La mission

L’acronyme E.S.P.AC.E.S.

ÉCOLOGIE SOCIALE ⸱ PERMACULTURE ⸱
ACCÈS À LA TERRE ⸱ ÉCONOMIE SOLIDAIRE

Bien plus qu’un milieu de vie, le collectif ESPACES s’engage dans la mise en place d’alternatives concrètes et applicables à certains enjeux socio-écologiques. Le collectif ESPACES fonctionne entièrement en autogestion. Il n’y a donc aucune hiérarchie au niveau de sa gouvernance et de sa gestion.

En ce sens, il se propose comme un milieu de vie convivial et solidaire favorisant les alternatives et le partage de connaissances visant à construire un monde meilleur dans lequel on aspire à vivre. Le collectif s’intéresse et se questionne sur plusieurs enjeux et sujets, allant par exemple de la décroissance à la communication non violente.

L’acronyme E.S.P.AC.E.S. représente les 4 axes de la mission du collectif :

Écologie sociale, Permaculture, Accès à la terre, Économie solidaire

  • Écologie Sociale

    Créée par Murray Bookchin à partir des années 1960 et poursuivie par ses contemporains, l’écologie sociale est une proposition politique s’opposant au capitalisme et basée sur la prémisse que la relation de domination des humains entre eux se reflète dans leur relation à la nature. 

    La philosophie de l’écologie sociale stipule que tous les problèmes écologiques actuels découlent de la relation dominatrice et compétitive de l’humain sur son prochain. Cette même relation serait la cause première de tous les problèmes sociaux.

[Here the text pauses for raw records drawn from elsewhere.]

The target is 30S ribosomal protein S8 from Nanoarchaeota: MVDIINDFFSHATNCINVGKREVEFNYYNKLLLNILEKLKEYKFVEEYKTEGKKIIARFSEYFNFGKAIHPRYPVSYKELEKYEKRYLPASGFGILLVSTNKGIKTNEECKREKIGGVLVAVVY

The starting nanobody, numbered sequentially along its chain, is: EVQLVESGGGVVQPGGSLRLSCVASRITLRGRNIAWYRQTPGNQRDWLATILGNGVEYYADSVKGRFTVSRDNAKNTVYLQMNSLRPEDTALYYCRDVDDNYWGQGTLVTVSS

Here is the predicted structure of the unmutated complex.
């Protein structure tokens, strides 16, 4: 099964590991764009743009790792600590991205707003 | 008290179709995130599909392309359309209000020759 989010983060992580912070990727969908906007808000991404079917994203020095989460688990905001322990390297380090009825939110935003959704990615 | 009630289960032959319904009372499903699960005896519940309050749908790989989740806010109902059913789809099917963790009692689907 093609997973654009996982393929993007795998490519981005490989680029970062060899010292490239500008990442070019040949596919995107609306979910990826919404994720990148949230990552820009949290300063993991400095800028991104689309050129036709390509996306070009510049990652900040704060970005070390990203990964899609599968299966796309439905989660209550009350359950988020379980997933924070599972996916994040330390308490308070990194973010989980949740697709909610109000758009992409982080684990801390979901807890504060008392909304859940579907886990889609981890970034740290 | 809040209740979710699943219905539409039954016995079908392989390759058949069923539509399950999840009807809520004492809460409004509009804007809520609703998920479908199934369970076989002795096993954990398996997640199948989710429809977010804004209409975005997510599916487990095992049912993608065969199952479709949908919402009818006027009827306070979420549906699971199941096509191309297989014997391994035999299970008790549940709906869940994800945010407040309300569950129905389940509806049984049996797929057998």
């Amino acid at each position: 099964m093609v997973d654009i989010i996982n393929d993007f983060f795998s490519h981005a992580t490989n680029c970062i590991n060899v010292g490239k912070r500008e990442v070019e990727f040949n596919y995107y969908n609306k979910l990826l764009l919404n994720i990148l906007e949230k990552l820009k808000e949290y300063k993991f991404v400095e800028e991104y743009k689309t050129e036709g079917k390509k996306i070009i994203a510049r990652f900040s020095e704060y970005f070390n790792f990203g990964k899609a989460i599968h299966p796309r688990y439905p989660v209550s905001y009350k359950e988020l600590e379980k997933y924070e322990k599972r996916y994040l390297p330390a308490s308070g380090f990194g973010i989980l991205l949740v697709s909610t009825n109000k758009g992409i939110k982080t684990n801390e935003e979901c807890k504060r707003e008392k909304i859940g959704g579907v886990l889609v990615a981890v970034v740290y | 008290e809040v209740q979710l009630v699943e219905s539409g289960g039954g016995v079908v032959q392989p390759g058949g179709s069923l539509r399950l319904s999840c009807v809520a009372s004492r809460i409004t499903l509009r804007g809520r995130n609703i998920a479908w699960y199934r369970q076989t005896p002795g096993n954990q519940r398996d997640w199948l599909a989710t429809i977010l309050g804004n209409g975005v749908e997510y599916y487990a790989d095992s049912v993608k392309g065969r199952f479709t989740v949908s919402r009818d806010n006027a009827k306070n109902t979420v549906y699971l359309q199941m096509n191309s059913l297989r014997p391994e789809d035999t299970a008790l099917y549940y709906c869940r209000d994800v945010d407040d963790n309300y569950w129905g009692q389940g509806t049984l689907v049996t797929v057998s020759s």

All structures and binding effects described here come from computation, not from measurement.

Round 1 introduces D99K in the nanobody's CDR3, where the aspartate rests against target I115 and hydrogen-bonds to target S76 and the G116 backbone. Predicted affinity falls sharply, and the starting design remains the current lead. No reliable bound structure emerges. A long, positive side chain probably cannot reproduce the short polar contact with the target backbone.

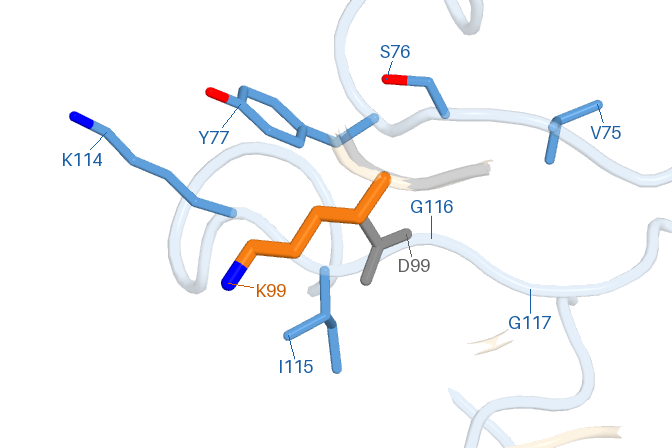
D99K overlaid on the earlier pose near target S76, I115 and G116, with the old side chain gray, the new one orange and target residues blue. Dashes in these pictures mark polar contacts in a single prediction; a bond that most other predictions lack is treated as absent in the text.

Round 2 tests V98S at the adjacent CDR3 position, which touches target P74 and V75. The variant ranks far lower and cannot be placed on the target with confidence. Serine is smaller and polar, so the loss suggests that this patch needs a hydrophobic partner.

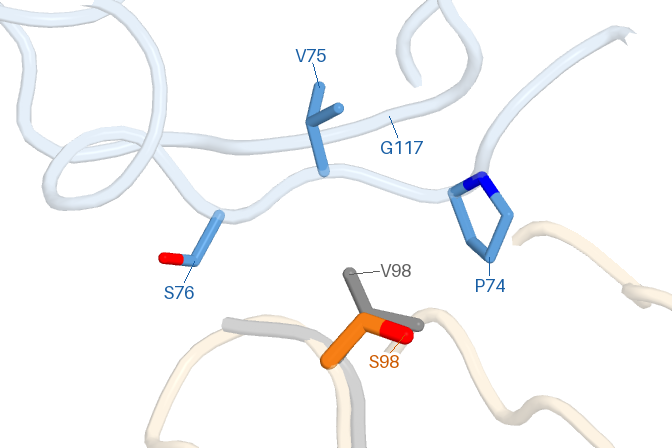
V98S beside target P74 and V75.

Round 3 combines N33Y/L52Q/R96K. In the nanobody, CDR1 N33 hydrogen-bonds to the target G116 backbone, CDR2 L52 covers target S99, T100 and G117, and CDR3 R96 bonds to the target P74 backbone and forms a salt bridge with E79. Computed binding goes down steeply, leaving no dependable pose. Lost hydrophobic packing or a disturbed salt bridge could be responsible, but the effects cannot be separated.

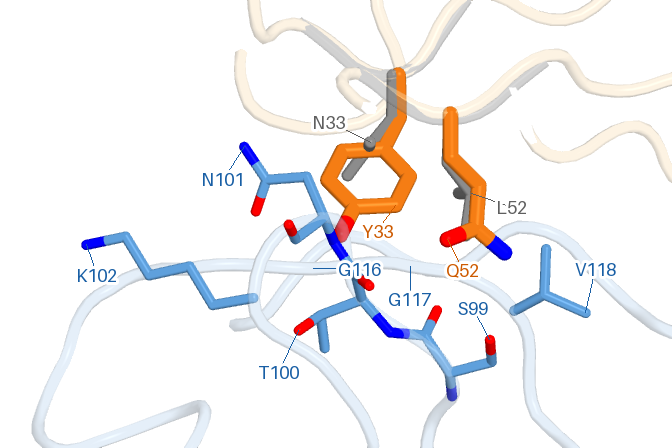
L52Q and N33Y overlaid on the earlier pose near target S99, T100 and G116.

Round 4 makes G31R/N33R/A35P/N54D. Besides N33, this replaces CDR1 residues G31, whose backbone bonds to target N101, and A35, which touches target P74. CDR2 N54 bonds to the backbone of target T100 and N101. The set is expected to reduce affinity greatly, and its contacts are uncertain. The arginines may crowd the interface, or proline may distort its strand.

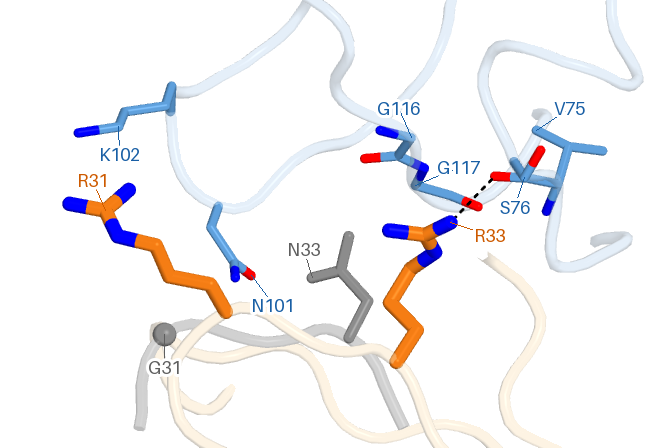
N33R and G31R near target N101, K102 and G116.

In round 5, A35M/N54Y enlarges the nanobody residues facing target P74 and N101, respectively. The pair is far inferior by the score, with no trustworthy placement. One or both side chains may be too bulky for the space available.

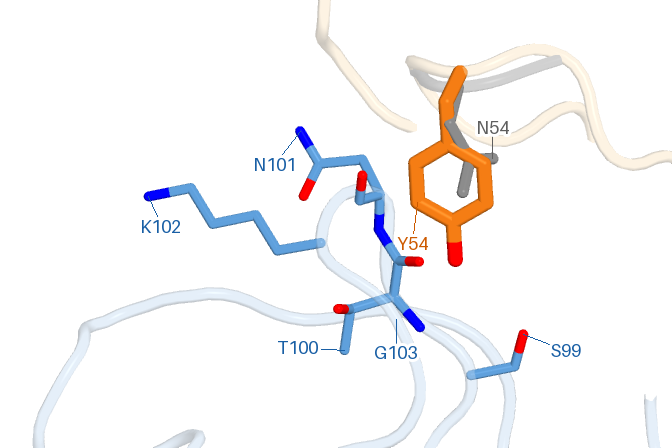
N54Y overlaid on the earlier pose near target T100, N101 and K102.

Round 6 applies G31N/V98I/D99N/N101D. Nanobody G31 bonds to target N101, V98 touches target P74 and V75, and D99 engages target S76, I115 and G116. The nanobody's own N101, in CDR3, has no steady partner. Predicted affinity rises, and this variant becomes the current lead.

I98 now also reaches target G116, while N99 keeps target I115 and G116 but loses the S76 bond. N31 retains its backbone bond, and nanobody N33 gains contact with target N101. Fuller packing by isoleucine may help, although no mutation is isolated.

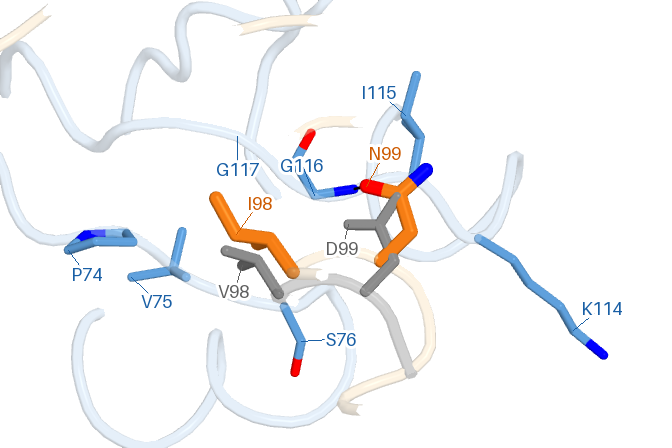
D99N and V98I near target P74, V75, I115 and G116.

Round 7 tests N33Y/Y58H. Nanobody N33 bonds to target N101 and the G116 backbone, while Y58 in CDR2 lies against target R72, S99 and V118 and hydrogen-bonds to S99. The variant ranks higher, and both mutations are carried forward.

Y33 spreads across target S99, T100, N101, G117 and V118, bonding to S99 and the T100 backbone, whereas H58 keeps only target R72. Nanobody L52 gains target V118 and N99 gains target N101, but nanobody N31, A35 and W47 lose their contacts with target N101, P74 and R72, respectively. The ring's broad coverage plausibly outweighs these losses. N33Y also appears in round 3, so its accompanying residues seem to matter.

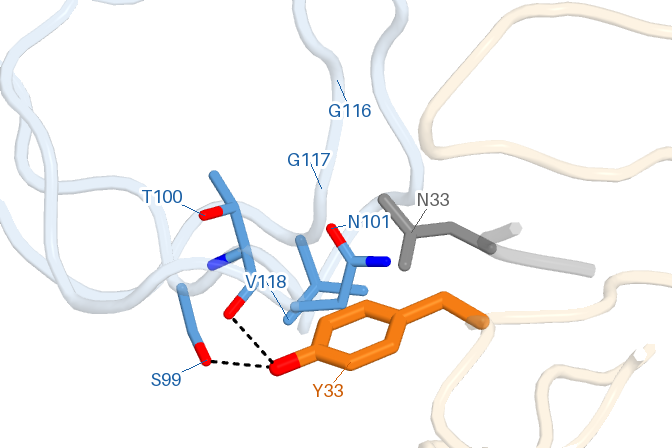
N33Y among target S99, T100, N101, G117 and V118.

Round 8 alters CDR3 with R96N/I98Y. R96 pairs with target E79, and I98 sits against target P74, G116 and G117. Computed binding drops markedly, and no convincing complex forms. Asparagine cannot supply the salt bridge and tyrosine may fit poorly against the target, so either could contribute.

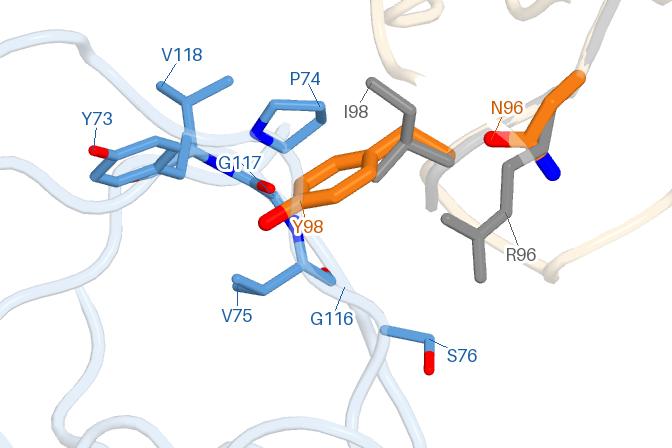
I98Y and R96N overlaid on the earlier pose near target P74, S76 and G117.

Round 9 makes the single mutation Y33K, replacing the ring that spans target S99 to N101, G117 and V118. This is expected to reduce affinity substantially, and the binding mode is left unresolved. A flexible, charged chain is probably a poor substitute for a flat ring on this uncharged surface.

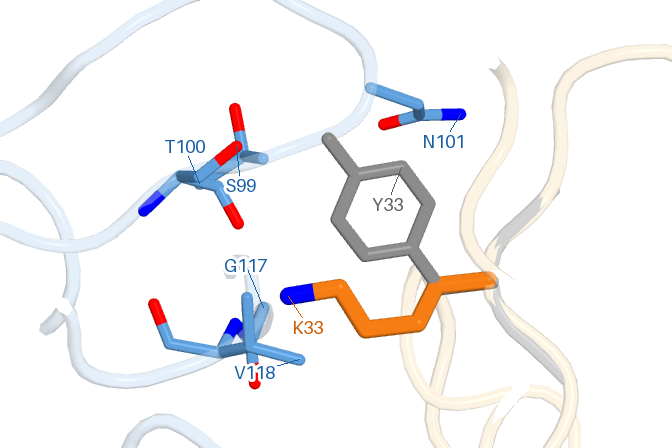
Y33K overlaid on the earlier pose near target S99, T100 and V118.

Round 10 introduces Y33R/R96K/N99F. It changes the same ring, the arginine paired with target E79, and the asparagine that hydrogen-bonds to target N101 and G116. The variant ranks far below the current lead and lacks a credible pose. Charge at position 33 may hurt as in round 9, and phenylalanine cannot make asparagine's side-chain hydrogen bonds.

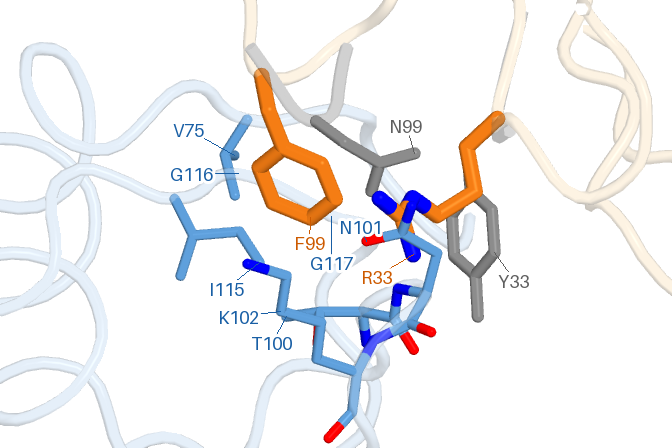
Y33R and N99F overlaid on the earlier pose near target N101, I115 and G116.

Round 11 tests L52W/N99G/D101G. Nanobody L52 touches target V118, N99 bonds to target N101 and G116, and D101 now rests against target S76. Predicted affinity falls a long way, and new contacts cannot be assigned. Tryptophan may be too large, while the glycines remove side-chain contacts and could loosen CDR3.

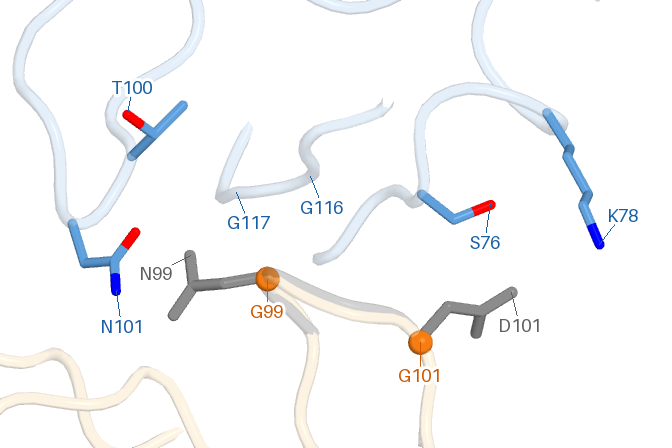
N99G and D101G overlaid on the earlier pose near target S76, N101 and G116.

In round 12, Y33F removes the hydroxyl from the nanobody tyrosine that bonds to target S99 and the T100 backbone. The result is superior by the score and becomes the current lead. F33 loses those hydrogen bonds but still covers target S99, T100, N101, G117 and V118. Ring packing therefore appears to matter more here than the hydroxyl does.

L’humain aurait ainsi avantage à transformer ses rapports de domination en rapports de coopération. C’est à partir de cette transformation qu’un nouveau modèle politique pourrait émerger et remplacer l’ancien. 

    Au contraire du capitalisme, l’écologie sociale revendique la création d’une société non hiérarchisée, coopérative, et fonctionnant par démocratie participative. Dans un tel contexte, la diversité est à la fois moteur de changements et source de stabilité. Chaque individu y retrouve sa vertu de citoyen actif et réapprend à choisir en commun. Les prises de décisions se font par les citoyens à plus petite échelle, au niveau municipal et communal confédéré (voir municipalisme libertaire).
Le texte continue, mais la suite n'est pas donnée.